For the ground effect landing with no pilot inputs the pitch attitude remains pretty constant around 2.4 degrees nose up, but as the ground effect comes into play the AoA and flight path angle decrease together as a result of the increased lift.
And lastly for the landing with pilot inputs. The flare maneuver is obvious with the increasing alpha from the trim value around 5.2 degrees to a peak of around 6.2 degrees which then decays back down to roughly 5 degrees on touch down. The pitch attitude increases from 2.25 degrees to 4.75 degrees and then is held at this angle for approximately 1.5 seconds until touch down.
The flare also decreases the flight path angle from the initial 3 degrees to about 0.3 degrees on landing.

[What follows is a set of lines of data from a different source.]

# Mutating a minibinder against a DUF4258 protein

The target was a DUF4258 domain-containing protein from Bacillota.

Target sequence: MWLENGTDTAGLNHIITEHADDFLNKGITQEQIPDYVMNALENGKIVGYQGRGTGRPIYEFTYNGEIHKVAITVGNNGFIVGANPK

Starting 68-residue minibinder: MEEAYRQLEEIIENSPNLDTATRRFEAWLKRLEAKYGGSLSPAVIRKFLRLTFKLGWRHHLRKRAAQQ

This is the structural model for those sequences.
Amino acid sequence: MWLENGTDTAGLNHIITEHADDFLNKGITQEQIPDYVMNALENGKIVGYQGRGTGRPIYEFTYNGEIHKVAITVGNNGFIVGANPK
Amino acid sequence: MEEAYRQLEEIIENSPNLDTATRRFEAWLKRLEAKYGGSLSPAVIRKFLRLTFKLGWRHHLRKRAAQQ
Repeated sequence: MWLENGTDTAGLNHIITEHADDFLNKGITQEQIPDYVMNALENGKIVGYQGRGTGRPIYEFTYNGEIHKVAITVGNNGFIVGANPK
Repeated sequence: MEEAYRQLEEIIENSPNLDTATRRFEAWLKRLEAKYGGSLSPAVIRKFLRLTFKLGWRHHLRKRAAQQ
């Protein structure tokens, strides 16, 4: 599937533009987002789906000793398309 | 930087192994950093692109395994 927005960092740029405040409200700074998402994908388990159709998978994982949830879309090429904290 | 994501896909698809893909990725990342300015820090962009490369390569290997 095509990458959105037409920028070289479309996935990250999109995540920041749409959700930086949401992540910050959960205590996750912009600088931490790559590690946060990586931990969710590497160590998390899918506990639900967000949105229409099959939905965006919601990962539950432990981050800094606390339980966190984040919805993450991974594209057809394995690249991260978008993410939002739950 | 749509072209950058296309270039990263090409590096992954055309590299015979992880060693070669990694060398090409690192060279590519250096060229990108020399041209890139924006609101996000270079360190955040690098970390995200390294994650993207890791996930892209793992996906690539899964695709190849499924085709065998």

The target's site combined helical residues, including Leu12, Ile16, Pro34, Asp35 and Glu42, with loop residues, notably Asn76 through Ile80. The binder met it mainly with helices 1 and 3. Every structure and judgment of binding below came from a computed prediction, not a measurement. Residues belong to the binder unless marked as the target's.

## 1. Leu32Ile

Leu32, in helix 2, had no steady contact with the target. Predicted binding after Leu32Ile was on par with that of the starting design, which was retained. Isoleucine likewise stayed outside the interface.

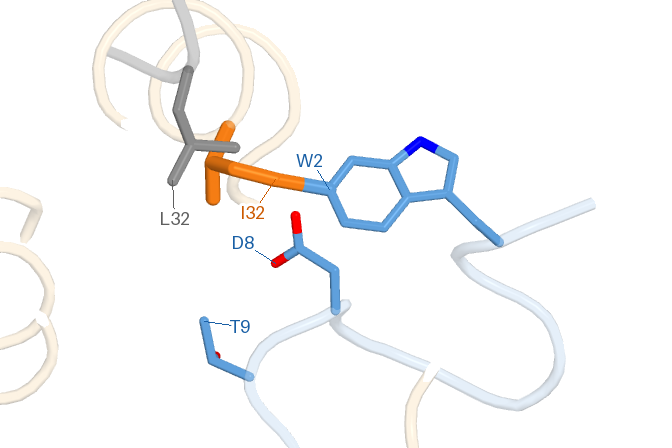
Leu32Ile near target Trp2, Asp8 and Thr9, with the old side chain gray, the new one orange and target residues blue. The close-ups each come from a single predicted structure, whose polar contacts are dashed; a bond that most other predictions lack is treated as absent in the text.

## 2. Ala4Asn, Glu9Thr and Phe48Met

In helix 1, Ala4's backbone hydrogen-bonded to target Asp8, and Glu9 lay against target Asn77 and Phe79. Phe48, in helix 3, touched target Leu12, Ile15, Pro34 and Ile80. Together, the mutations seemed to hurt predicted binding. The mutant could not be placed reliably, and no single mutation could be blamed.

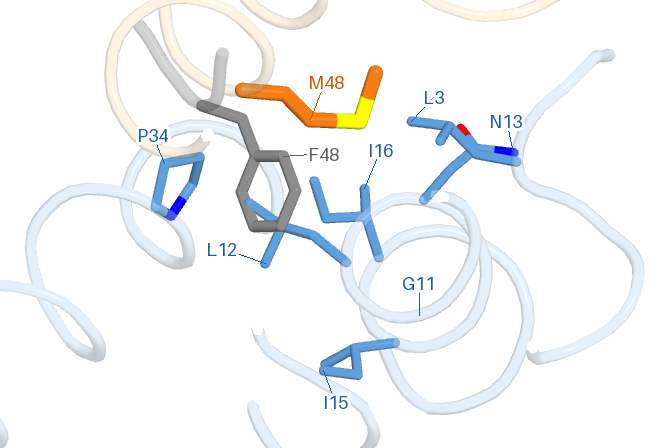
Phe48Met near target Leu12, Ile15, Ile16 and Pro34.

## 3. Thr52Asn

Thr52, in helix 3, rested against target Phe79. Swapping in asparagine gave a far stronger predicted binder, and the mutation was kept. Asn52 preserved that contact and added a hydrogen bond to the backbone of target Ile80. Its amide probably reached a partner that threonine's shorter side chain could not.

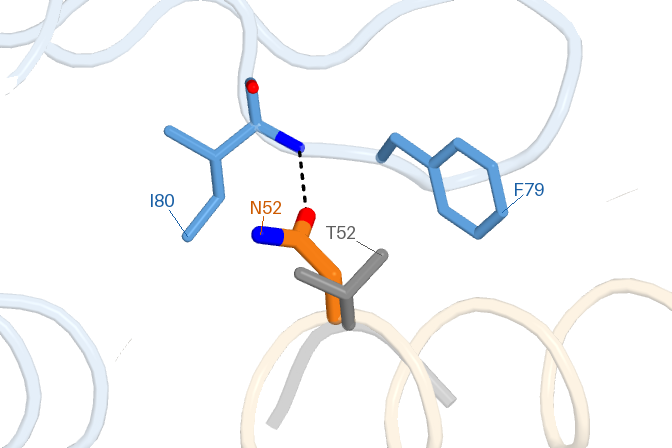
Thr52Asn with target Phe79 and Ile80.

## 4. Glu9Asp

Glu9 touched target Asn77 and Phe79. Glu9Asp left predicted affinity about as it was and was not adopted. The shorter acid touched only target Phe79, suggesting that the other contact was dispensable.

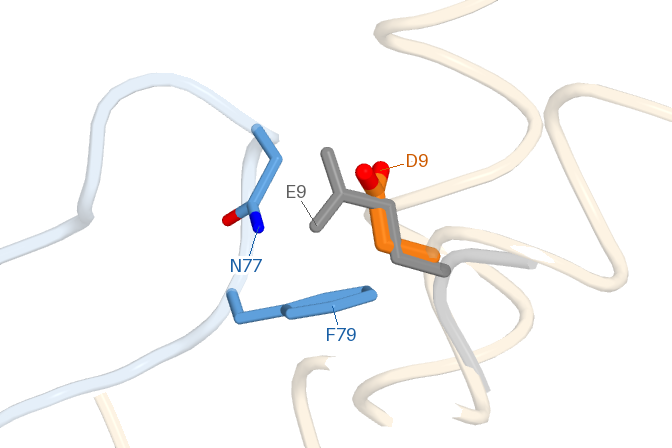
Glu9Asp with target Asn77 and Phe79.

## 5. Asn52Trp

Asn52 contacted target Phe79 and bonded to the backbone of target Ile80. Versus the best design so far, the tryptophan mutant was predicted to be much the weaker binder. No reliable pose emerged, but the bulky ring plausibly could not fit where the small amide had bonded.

In terms of the airspeed in the no ground effect with no pilot input case the IAS remained pretty constant around the initial trim value of 139.5kt. In the case of the landing with ground effect and no pilot inputs the IAS increased by roughly 1kt in the last 4.5 seconds.

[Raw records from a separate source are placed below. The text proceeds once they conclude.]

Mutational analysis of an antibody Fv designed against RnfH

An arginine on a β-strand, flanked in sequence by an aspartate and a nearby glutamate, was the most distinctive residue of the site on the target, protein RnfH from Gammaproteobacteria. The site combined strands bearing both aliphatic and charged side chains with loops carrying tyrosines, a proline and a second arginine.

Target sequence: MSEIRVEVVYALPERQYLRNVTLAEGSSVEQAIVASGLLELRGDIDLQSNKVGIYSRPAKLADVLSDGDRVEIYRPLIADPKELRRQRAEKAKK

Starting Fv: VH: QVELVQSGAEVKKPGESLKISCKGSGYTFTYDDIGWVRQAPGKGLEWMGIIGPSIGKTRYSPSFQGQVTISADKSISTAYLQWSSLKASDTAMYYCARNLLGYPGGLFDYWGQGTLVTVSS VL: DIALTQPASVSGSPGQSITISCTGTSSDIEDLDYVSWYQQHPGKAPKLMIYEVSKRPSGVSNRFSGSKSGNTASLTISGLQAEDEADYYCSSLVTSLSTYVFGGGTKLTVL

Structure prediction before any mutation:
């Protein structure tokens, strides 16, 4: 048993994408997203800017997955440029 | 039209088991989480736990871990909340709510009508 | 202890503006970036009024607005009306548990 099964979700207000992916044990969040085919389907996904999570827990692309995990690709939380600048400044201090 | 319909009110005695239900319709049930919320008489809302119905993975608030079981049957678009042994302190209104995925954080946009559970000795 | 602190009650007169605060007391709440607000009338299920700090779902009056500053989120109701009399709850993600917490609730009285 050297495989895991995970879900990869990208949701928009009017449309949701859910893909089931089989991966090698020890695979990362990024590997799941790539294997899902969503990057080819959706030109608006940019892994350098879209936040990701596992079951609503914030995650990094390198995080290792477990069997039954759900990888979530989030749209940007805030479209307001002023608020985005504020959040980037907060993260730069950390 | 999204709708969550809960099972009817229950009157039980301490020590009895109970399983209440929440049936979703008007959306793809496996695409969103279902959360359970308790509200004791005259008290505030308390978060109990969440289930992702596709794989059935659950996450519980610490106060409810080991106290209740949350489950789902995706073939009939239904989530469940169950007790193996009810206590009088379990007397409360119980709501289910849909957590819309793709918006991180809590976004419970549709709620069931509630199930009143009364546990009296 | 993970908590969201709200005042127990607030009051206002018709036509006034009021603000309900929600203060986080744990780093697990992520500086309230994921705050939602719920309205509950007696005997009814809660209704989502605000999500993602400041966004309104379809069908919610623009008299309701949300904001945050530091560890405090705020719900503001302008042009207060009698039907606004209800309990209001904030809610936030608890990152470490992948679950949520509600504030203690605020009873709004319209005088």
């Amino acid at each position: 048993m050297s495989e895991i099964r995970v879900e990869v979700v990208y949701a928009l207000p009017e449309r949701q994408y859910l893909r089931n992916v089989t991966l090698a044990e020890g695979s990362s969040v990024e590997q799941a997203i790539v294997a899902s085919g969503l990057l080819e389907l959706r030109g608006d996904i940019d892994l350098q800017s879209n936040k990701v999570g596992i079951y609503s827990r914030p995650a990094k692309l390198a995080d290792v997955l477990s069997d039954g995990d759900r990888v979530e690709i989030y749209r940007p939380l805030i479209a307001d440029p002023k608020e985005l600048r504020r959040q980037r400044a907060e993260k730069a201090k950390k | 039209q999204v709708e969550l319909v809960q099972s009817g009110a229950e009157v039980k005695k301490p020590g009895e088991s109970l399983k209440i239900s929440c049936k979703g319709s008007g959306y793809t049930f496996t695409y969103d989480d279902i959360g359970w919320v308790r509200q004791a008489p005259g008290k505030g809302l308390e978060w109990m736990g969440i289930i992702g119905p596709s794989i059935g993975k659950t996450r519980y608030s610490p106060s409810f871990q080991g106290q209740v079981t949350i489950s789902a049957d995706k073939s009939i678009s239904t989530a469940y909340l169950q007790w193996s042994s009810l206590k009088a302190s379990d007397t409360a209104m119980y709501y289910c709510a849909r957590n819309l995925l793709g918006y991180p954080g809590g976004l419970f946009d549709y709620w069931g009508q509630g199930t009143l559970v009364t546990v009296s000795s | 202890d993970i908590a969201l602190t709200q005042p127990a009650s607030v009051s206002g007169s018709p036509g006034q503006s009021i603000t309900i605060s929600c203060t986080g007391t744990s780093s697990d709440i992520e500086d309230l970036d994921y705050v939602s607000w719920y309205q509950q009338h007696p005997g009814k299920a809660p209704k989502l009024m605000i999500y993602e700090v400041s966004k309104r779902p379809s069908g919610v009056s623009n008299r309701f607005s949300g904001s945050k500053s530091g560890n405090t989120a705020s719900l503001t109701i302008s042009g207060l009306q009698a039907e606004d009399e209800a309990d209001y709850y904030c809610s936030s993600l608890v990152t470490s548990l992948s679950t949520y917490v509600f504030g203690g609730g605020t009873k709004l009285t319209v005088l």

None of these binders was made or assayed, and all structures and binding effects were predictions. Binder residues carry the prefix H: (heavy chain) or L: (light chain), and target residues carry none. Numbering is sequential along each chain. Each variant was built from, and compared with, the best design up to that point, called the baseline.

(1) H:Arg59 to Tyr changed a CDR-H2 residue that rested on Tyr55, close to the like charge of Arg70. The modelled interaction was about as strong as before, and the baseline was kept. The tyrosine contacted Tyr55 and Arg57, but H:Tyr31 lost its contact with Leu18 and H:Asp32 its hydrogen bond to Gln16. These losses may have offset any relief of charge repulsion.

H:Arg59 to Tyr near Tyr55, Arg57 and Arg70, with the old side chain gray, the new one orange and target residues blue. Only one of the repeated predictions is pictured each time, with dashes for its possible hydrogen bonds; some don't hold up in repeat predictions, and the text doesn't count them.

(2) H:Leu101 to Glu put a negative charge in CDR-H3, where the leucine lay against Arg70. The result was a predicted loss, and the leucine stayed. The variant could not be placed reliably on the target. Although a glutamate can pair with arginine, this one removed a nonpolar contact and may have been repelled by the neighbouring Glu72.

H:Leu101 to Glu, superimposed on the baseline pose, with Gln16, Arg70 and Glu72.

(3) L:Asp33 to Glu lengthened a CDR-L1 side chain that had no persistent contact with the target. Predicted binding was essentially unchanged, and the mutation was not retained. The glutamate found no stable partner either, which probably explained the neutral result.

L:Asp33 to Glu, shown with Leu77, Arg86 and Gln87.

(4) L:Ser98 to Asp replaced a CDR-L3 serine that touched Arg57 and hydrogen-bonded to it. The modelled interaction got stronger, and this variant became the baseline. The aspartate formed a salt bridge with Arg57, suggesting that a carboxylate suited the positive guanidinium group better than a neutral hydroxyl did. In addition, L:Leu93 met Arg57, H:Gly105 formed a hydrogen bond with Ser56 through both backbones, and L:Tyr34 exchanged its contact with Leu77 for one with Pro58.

The combination of retarding the thrust to idle and increasing alpha during the flare means we bled off approximately 7.5kts from the initial approach speed.
And lastly in terms of the descent rate during the approach and the final sink rate as the aircraft lands. In the landing with ground effect and no pilot inputs the ground effect decreases the final sink rate from 750fpm down to 175fpm.
In the landing with pilot inputs to decrease the thrust and to flare the aircraft the final sink rate is reduced to only 75fpm, quite a greaser!
One effect that hasn’t been modeled is the change in pitch moment due to ground effect. When coming into ground effect the downwash angle from the wing over the tailplane is reduced which in turn reduces the amount of lift from the tailplane resulting in a nose down pitching moment.
Here is an example of some wind tunnel data and flight test data for the Comet airliner with a wingspan of 107ft and the change in pitching moment when in ground effect.
If this change in pitching moment had been modelled then for the test flight with ground effect but no pilot input we would’ve seen the pitch attitude decreasing as the aircraft came into ground effect instead of the constant pitch attitude. This would also have changed the AoA experienced etc. For the test flight with pilot input we would need to apply a greater elevator deflection during the flare to counteract the nose down pitching moment if we wanted to achieve the same pitch attitude and AoA.